(Work to be completed)
Give again, word for word, the lines below that run from the line with "All structures and" through the line with "Glutamate in place of heavy-chain Asp27, near". Drop the pictures.

(Dataset excerpts)
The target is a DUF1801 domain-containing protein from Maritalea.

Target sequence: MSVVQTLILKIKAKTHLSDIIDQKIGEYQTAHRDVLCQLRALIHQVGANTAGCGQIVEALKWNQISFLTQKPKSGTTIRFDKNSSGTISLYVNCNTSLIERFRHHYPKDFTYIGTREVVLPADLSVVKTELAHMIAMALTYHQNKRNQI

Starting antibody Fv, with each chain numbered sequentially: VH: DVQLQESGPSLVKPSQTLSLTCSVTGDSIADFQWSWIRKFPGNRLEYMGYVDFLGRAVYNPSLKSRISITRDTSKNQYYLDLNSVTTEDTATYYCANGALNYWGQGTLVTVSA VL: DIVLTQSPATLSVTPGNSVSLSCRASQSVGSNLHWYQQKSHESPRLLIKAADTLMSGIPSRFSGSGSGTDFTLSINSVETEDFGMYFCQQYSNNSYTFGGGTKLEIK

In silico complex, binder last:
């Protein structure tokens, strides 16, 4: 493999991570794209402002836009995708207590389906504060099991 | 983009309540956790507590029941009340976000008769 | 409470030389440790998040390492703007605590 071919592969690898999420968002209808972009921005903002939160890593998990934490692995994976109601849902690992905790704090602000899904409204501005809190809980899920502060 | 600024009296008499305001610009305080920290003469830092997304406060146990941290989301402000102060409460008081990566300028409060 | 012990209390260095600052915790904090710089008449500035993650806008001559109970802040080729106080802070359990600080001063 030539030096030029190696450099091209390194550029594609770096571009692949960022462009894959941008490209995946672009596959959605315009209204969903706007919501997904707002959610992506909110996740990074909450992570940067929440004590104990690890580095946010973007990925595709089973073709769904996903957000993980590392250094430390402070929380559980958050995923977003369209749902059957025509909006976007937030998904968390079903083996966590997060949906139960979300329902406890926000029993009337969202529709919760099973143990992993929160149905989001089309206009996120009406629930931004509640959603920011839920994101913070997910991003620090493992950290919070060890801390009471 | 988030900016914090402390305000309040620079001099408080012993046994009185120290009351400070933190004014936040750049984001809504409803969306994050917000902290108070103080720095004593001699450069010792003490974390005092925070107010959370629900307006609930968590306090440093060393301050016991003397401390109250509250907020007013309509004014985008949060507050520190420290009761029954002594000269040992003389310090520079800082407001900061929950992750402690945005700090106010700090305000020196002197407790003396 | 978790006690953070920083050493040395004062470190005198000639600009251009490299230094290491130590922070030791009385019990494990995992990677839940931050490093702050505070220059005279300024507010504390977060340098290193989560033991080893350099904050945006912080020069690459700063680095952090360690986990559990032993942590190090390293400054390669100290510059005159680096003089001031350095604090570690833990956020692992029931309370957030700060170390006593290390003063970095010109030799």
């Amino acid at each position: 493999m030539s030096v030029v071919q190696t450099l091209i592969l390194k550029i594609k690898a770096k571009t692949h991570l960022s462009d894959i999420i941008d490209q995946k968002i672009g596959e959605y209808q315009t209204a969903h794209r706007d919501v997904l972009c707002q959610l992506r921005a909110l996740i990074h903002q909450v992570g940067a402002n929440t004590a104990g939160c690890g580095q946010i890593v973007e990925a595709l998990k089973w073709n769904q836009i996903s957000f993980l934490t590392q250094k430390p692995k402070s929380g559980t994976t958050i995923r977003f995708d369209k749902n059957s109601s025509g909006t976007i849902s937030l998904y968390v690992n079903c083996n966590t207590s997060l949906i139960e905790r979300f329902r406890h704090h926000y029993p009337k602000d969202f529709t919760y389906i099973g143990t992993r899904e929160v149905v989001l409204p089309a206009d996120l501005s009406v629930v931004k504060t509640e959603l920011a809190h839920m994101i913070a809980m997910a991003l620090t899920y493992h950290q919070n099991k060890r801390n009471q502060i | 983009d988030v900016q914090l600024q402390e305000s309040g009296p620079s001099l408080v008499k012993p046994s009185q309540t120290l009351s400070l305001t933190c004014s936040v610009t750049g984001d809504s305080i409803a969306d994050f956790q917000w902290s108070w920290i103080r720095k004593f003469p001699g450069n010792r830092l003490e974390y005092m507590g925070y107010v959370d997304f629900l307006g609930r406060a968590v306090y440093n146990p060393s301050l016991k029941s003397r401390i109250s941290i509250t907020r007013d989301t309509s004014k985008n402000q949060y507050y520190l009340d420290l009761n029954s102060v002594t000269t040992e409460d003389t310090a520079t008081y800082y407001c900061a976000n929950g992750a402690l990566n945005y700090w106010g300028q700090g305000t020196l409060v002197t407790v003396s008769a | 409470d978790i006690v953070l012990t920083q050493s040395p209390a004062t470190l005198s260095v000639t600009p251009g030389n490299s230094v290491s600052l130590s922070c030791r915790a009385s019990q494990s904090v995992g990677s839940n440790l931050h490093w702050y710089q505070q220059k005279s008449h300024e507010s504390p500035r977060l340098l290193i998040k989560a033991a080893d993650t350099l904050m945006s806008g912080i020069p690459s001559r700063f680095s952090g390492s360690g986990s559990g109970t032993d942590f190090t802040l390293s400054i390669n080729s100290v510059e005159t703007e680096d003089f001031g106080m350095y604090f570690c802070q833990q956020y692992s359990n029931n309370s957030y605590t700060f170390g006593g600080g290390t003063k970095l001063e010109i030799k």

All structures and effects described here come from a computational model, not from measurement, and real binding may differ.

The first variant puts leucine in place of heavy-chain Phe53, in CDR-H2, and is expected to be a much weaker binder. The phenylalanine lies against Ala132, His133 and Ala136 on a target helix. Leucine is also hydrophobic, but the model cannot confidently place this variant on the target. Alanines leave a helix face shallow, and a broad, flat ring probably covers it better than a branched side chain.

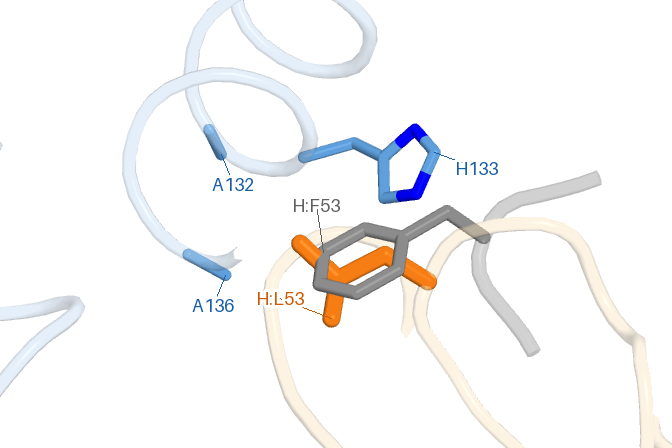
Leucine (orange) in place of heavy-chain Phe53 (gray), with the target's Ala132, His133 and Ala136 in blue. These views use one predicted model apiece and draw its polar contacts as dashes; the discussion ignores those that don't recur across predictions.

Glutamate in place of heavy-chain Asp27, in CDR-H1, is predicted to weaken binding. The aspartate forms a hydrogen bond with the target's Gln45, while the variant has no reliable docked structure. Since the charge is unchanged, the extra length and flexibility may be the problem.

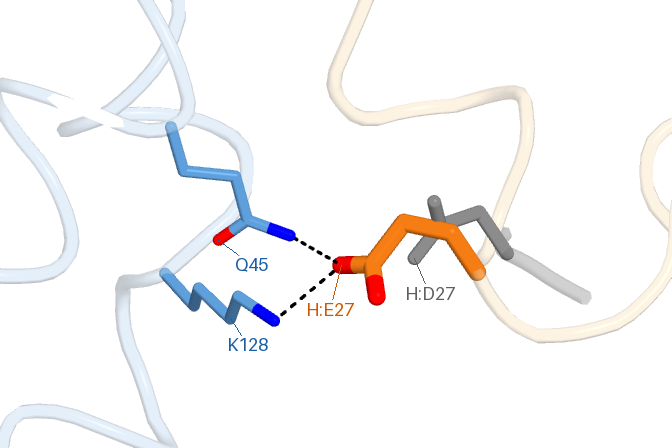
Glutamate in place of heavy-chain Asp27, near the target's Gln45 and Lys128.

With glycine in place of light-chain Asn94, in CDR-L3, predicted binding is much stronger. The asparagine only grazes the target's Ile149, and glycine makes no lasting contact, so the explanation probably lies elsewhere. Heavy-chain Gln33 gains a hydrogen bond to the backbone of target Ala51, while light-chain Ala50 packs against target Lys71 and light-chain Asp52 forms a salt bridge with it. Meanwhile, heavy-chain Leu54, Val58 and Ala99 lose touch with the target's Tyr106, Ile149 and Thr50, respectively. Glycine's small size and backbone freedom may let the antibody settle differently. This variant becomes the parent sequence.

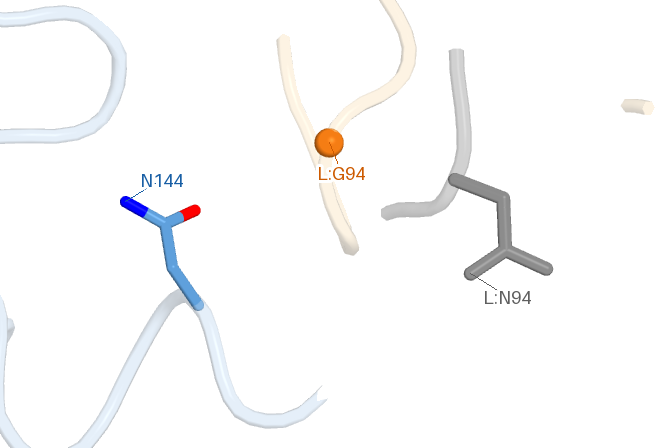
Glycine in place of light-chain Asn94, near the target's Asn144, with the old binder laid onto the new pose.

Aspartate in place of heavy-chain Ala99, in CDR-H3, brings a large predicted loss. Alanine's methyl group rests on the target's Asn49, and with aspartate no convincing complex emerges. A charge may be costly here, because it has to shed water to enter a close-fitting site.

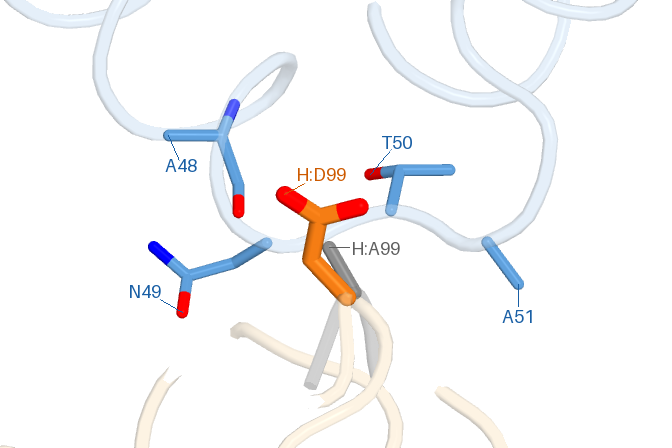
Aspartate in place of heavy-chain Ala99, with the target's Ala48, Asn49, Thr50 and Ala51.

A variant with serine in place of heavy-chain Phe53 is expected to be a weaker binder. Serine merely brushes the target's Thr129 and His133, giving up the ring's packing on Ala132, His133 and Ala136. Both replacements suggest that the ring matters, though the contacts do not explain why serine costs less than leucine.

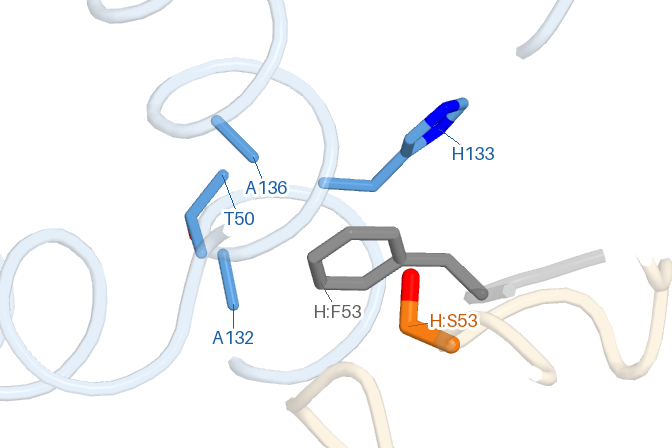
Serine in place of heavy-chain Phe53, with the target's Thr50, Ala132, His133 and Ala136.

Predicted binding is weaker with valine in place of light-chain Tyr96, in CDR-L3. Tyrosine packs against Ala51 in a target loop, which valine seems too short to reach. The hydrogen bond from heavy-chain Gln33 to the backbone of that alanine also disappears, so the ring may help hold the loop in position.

(Response to the task)
All structures and effects described here come from a computational model, not from measurement, and real binding may differ.

The first variant puts leucine in place of heavy-chain Phe53, in CDR-H2, and is expected to be a much weaker binder. The phenylalanine lies against Ala132, His133 and Ala136 on a target helix. Leucine is also hydrophobic, but the model cannot confidently place this variant on the target. Alanines leave a helix face shallow, and a broad, flat ring probably covers it better than a branched side chain.

Leucine (orange) in place of heavy-chain Phe53 (gray), with the target's Ala132, His133 and Ala136 in blue. These views use one predicted model apiece and draw its polar contacts as dashes; the discussion ignores those that don't recur across predictions.

Glutamate in place of heavy-chain Asp27, in CDR-H1, is predicted to weaken binding. The aspartate forms a hydrogen bond with the target's Gln45, while the variant has no reliable docked structure. Since the charge is unchanged, the extra length and flexibility may be the problem.

Glutamate in place of heavy-chain Asp27, near the target's Gln45 and Lys128.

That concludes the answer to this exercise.